§ What is expected
Copy out exactly the lines from the first line of the material below through the line containing "Target, a predicted", and nothing beyond them.

§ Recorded data
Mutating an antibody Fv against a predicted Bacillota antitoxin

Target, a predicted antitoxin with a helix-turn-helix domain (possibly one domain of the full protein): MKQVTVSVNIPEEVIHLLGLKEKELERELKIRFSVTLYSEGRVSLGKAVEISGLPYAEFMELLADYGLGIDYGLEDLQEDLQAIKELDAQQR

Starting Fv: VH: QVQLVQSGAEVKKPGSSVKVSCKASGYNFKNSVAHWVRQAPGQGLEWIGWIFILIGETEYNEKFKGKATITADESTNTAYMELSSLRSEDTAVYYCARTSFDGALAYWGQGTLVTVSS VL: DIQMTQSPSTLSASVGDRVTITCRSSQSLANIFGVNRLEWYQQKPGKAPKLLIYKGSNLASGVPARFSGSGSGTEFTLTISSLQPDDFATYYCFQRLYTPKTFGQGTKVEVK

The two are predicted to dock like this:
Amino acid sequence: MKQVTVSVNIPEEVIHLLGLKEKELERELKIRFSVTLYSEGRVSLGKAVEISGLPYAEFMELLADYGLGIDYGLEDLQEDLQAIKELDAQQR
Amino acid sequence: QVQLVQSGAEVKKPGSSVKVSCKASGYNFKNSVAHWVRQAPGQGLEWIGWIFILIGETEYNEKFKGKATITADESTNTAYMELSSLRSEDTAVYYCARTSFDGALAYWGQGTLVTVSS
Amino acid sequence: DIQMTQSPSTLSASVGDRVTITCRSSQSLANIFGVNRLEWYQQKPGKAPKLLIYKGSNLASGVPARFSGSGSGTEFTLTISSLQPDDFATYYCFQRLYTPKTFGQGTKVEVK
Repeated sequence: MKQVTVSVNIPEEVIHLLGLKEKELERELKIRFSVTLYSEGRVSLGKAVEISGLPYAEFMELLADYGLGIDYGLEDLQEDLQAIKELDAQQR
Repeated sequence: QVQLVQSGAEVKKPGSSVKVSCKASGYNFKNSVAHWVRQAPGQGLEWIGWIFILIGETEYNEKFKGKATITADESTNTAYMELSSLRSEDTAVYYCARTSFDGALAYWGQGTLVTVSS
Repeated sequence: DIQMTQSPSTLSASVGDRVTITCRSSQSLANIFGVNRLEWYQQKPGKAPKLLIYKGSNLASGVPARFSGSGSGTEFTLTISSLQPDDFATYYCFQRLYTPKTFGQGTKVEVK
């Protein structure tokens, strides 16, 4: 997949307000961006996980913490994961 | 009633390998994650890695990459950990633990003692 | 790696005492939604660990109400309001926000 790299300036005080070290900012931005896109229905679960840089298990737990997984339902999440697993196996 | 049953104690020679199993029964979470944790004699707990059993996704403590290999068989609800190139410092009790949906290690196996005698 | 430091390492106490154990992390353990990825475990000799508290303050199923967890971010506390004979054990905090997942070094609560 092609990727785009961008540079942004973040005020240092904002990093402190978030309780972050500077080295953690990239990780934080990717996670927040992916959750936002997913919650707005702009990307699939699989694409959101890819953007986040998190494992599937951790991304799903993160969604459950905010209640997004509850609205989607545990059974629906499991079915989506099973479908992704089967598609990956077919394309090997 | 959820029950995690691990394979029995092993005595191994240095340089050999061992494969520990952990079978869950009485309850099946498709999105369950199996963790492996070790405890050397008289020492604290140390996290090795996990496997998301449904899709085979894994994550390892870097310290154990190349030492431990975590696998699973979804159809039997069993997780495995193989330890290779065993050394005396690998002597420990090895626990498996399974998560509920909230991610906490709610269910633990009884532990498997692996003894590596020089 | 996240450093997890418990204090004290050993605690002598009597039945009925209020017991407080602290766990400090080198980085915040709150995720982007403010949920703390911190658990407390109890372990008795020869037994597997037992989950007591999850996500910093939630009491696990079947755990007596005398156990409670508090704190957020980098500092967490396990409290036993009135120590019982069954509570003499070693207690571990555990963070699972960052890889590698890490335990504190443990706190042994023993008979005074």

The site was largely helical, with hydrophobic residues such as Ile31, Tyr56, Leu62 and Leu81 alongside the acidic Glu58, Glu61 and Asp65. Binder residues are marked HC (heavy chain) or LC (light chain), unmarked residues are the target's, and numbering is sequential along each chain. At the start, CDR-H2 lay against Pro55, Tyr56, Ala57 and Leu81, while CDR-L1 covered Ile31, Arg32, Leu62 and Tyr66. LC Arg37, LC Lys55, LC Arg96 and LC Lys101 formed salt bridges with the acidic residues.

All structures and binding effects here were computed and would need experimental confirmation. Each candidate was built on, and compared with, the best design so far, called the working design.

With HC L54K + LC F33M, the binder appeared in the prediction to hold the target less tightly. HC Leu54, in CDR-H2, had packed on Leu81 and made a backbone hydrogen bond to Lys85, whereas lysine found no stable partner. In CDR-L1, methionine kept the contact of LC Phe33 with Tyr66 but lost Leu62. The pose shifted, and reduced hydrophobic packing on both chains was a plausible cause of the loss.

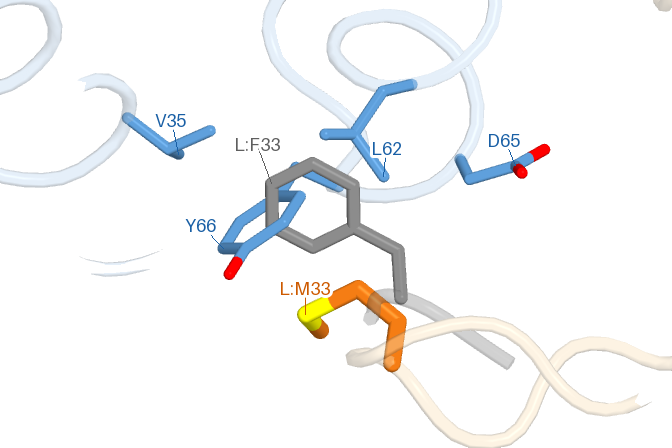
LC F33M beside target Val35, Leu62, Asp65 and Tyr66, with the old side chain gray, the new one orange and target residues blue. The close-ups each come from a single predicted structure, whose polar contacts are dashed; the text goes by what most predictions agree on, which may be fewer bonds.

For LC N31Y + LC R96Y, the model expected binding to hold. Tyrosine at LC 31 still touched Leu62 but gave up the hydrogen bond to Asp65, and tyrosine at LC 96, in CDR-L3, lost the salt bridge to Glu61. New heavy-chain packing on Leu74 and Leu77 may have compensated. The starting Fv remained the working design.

§ Answer to the problem
Mutating an antibody Fv against a predicted Bacillota antitoxin

Target, a predicted antitoxin with a helix-turn-helix domain (possibly one domain of the full protein): MKQVTVSVNIPEEVIHLLGLKEKELERELKIRFSVTLYSEGRVSLGKAVEISGLPYAEFMELLADYGLGIDYGLEDLQEDLQAIKELDAQQR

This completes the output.